Since I had the pleasure of seeing the "what would anarchists do against a warlord?" argument again in my timeline, I'll present again my extremely simple proposed solution:
Convince the followers of the warlord that they're better off joining you in freedom, then kill or exile the warlord once they're alone or vastly outnumbered.
Remember that even in our own historical moment where nothing close to large-scale free society has existed in living memory, the warlord's promise of "help me oppress others and you'll be richly rewarded" is a lie that many understand is historically a bad bet. Many, many people currently take that bet, for a variety of reasons, and they're enough to coerce through fear an even larger number of others. But although we imagine, just as the medieval peasants might have imagined of monarchy, that such a structure is both the natural order of things and much too strong to possibly fail, in reality it takes an enormous amount of energy, coordination, and luck for these structures to persist! Nations crumble every day, and none has survived more than a couple *hundred* years, compared to pre-nation societies which persisted for *tends of thousands of years* if not more. I'm this bubbling froth of hierarchies, the notion that hierarchy is inevitable is certainly popular, but since there's clearly a bit of an ulterior motive to make (and teach) that claim, I'm not sure we should trust it.
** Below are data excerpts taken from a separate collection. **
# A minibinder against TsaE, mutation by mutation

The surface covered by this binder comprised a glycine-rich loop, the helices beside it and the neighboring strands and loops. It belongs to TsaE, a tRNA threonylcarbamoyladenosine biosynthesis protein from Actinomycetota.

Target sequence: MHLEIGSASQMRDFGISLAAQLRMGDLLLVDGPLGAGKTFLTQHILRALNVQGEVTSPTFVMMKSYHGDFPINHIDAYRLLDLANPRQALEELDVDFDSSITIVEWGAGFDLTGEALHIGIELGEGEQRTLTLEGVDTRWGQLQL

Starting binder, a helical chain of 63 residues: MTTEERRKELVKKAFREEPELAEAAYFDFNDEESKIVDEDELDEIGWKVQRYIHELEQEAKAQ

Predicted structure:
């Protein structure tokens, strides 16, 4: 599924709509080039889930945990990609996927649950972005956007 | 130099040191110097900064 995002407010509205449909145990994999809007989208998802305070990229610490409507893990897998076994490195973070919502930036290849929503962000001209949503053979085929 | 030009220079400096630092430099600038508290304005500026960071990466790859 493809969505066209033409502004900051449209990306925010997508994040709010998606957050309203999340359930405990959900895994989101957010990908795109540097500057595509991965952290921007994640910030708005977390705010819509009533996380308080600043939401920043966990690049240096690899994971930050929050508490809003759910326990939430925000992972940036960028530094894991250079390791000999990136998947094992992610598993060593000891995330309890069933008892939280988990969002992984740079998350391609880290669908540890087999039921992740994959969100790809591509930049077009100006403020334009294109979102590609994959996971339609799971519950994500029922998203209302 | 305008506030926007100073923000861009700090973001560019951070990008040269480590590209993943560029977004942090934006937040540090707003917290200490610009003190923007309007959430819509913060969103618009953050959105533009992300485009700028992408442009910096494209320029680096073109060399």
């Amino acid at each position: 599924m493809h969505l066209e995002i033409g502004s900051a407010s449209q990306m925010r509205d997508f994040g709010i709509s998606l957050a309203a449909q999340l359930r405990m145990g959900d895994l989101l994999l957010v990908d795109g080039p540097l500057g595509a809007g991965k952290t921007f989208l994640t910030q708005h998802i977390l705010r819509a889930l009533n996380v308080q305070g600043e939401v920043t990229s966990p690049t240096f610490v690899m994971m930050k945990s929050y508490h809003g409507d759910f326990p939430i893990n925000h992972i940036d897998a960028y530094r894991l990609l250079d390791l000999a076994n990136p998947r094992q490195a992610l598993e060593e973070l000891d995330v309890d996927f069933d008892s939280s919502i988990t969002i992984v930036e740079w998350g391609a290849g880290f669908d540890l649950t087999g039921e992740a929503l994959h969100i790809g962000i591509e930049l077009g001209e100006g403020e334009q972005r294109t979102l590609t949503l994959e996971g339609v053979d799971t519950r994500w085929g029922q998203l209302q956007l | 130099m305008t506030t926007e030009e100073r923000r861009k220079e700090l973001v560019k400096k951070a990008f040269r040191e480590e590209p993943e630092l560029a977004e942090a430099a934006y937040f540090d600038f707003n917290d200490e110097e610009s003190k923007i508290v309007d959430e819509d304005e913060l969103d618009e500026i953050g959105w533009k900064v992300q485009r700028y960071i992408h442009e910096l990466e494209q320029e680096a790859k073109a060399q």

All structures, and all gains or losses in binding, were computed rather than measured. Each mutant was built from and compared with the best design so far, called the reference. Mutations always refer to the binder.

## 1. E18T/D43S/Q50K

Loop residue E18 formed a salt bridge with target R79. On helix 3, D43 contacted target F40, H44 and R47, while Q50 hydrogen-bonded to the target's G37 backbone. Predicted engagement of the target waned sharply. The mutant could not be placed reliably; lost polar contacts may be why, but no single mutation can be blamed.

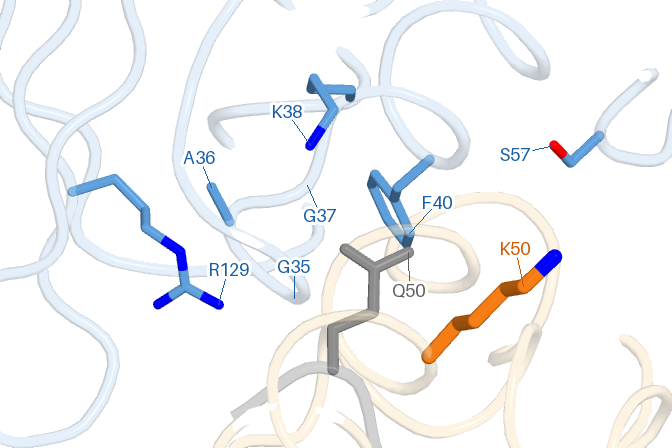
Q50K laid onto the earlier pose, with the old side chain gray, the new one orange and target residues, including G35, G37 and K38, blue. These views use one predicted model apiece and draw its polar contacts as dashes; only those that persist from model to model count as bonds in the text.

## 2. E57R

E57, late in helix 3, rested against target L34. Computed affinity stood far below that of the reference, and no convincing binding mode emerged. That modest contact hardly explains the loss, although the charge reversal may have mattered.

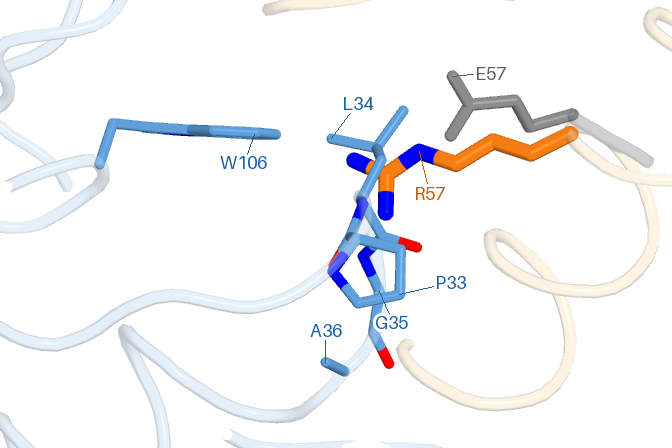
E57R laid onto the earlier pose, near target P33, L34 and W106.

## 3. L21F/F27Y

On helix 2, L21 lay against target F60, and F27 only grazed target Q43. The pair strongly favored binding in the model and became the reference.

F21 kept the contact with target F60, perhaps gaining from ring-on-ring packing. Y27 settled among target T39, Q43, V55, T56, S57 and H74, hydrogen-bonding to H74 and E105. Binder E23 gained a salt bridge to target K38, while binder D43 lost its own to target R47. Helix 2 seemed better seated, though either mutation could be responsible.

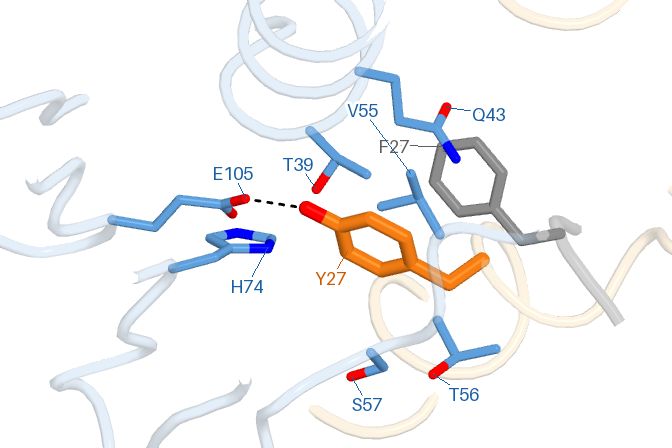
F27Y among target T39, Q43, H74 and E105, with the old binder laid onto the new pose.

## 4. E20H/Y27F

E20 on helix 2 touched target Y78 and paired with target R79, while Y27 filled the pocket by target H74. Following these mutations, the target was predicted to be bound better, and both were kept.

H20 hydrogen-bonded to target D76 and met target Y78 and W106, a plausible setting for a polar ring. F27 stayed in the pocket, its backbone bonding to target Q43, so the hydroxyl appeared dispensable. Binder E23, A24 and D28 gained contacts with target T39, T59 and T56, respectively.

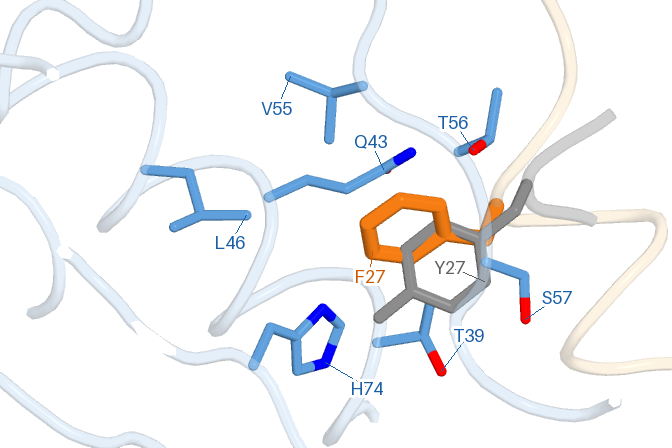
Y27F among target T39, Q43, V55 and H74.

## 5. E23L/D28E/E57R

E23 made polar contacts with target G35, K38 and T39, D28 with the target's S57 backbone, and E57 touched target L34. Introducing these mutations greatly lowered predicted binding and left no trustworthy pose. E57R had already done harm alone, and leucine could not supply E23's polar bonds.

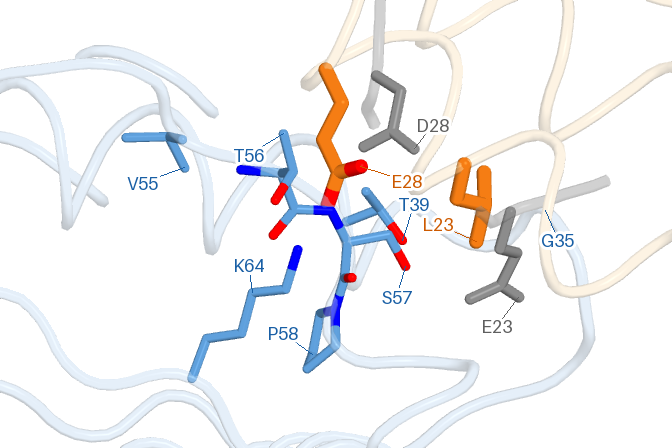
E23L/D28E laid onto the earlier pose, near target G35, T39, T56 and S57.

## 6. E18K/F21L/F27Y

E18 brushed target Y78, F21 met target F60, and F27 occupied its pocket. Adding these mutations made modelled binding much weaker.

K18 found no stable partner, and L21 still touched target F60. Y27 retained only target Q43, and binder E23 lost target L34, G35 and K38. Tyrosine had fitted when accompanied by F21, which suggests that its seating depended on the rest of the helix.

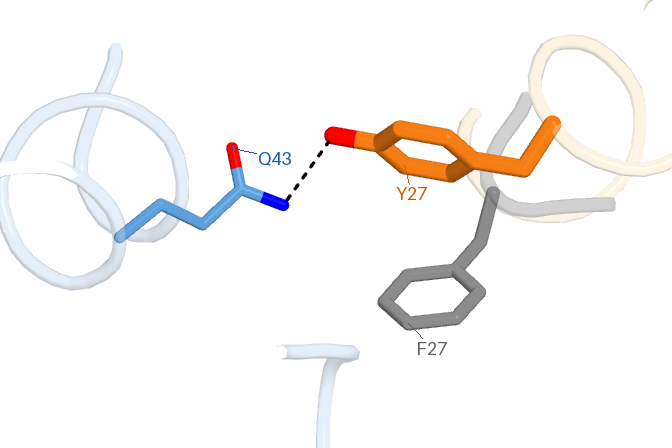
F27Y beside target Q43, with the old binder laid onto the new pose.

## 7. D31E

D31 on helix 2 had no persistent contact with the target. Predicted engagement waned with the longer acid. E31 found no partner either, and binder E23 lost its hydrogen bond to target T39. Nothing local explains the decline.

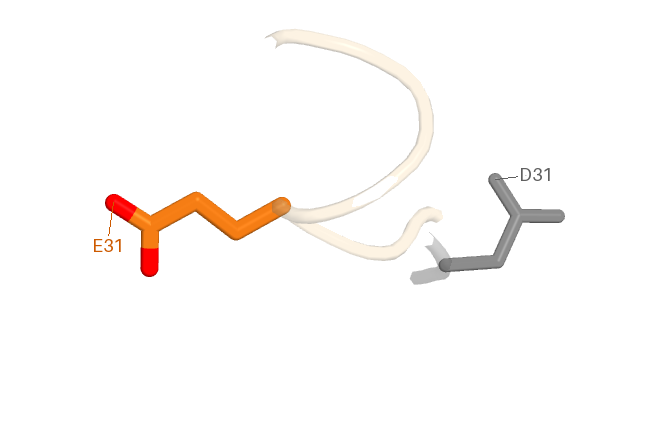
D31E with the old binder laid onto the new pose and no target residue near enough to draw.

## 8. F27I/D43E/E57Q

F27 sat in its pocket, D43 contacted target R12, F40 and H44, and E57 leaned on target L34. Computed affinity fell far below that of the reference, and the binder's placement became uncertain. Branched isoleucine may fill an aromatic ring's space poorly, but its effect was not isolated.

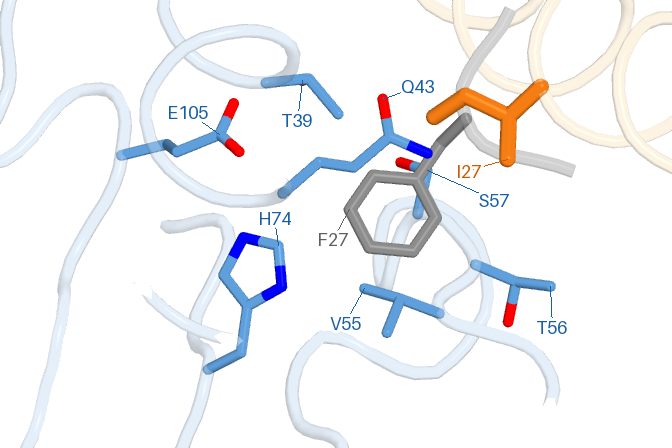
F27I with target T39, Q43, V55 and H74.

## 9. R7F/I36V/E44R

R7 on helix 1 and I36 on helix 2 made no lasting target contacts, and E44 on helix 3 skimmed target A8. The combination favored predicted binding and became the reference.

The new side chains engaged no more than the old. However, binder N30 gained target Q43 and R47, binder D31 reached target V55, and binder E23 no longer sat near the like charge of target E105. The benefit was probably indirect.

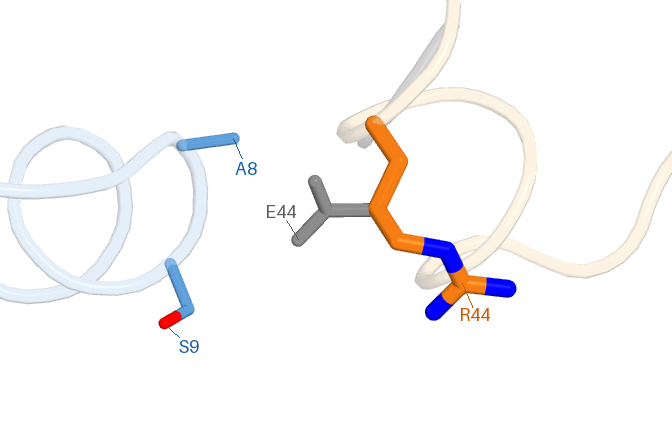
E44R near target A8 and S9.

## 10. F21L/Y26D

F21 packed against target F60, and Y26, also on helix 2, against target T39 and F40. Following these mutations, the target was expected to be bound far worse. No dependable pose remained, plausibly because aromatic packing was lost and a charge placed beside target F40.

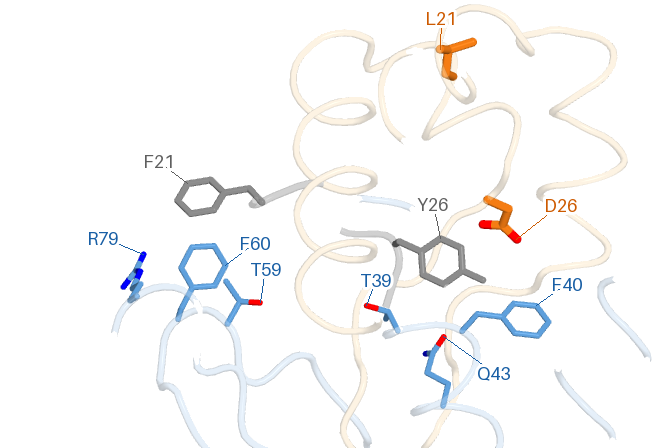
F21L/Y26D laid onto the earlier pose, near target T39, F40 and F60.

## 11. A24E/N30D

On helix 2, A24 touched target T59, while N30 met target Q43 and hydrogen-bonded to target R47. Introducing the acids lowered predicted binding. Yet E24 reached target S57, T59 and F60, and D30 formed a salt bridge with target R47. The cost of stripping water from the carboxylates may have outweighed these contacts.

So what I believe could form the preconditions for future anarchist societies to avoid the "warlord problem" is merely: a widespread common sense belief that letting anyone else have authority over you is morally suspect. Given such a belief, a warlord will have a hard time building any following at all, and their opponents will have an easy time getting their supporters to defect. In fact, we're already partway there, relative to the situation a couple hundred years ago. At that time, someone could claim "you need to obey my orders and fight and die for me because the Queen was my mother" and that was actually a quite successful strategy. Nowadays, this strategy is only still working in a few isolated places, and the idea that one could *start a new monarchy* or even resurrect a defunct one seems absurd. So why can't that same transformation from "this is just how the world works" to "haha, how did anyone ever believe *that*? also happen to nationalism in general? I don't see an obvious reason why not.
Now I think one popular counterargument to this is: if you think non-state societies can win out with these tactics, why didn't they work for American tribes in the face of the European colonizers? (Or insert your favorite example of colonialism here.) I think I can imagine a variety of reasons, from the fact that many of those societies didn't try this tactic (and/or were hierarchical themselves), to the impacts of disease weakening those societies pre-contact, to the fact that with much-greater communication and education possibilities it might work better now, to the fact that most of those tribes are *still* around, and a future in which they persist longer than the colonist ideologies actually seems likely to me, despite the fact that so much cultural destruction has taken place. In fact, if the modern day descendants of the colonized tribes sow the seeds of a future society free of colonialism, that's the ultimate demonstration of the futility of hierarchical domination (I just read "Theory of Water" by Leanne Betasamosake Simpson).
I guess the TL;DR on this is: what if nationalism is actually as futile as monarchy, and we're just unfortunately living in the brief period during which it is ascendant?